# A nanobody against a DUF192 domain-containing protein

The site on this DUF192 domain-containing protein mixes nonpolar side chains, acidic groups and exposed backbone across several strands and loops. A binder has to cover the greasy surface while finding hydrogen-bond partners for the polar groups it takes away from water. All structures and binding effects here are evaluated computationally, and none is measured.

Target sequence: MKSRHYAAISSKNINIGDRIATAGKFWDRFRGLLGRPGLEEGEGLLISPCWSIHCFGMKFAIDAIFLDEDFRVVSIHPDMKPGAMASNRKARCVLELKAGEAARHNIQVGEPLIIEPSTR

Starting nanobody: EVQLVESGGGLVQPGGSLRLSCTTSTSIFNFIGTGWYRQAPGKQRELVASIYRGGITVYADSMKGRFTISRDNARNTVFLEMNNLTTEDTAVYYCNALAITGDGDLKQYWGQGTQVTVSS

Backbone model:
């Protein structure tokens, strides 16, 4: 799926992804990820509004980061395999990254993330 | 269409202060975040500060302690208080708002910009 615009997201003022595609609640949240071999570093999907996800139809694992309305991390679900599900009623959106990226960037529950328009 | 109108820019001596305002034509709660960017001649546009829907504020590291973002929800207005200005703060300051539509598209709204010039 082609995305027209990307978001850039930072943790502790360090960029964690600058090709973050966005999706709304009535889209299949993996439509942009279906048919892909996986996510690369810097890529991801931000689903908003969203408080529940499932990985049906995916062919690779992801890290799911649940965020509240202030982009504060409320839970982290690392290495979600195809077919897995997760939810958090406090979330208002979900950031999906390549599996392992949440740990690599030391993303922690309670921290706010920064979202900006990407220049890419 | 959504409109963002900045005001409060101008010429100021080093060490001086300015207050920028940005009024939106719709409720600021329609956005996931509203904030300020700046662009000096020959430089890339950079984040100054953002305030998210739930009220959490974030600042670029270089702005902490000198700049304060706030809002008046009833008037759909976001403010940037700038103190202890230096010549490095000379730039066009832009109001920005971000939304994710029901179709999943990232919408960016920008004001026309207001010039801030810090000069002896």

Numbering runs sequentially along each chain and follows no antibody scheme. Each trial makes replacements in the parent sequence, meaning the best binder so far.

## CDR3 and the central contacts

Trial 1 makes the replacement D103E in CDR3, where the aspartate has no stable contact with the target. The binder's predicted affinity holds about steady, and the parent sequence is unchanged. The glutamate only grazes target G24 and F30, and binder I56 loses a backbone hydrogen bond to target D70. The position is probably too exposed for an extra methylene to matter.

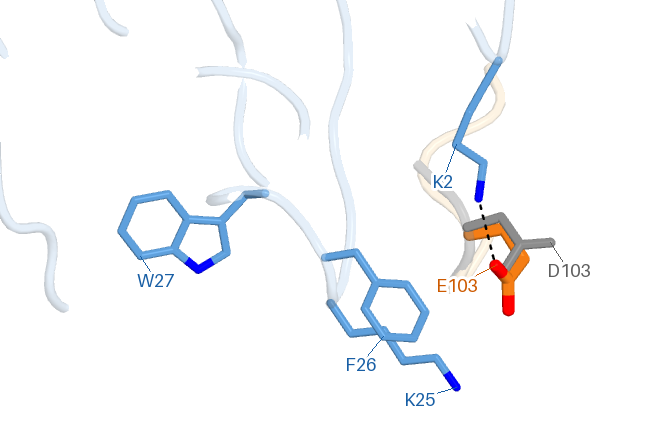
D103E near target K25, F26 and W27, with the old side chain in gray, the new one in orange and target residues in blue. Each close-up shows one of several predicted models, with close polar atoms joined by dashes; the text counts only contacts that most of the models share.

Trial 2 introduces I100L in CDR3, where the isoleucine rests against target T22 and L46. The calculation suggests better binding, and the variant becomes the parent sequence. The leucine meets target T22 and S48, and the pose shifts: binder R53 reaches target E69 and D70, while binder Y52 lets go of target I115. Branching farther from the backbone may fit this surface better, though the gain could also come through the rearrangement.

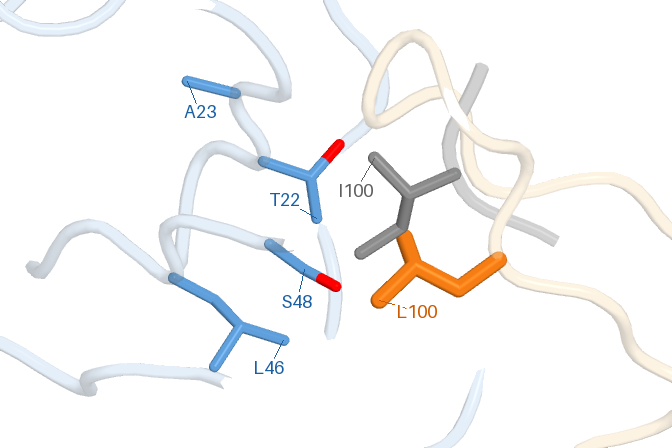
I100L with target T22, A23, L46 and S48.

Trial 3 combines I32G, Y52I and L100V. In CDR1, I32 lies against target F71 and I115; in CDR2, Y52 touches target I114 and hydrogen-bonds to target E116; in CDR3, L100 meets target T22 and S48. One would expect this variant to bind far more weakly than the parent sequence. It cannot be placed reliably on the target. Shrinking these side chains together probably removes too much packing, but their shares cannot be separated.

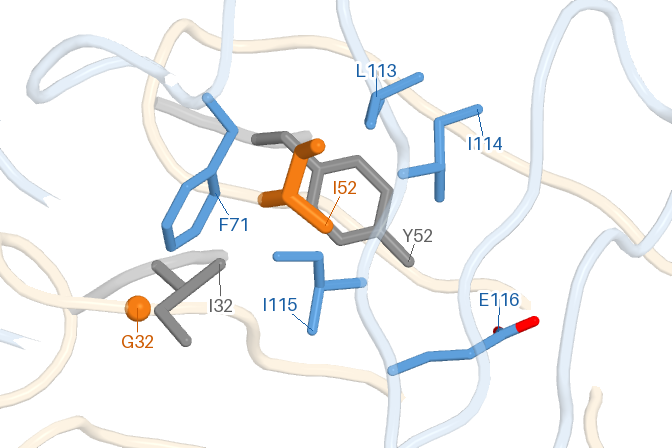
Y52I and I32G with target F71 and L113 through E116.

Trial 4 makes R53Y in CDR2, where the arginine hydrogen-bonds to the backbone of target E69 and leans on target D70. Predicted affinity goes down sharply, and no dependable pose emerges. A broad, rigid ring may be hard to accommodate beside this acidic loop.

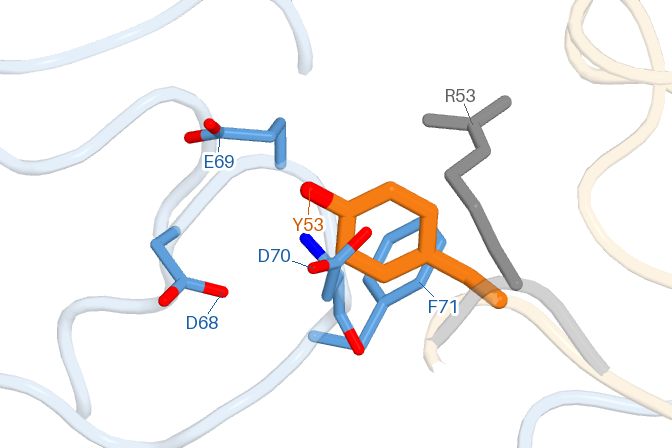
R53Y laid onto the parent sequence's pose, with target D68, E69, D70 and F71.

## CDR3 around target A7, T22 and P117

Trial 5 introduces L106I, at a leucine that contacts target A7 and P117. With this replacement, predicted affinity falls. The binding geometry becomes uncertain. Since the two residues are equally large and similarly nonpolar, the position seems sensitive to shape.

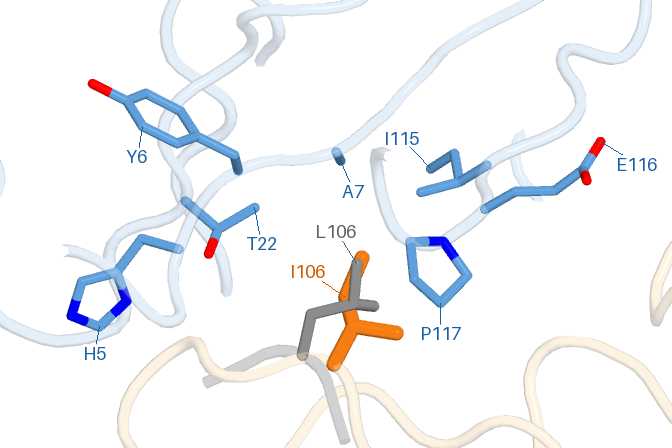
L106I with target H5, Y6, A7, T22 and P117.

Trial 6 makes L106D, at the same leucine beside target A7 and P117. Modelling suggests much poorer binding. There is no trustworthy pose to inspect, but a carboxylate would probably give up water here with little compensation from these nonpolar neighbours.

## Your objective
From the records given above, copy all lines containing "beside".

## Answer section
Trial 4 makes R53Y in CDR2, where the arginine hydrogen-bonds to the backbone of target E69 and leans on target D70. Predicted affinity goes down sharply, and no dependable pose emerges. A broad, rigid ring may be hard to accommodate beside this acidic loop.
Trial 6 makes L106D, at the same leucine beside target A7 and P117. Modelling suggests much poorer binding. There is no trustworthy pose to inspect, but a carboxylate would probably give up water here with little compensation from these nonpolar neighbours.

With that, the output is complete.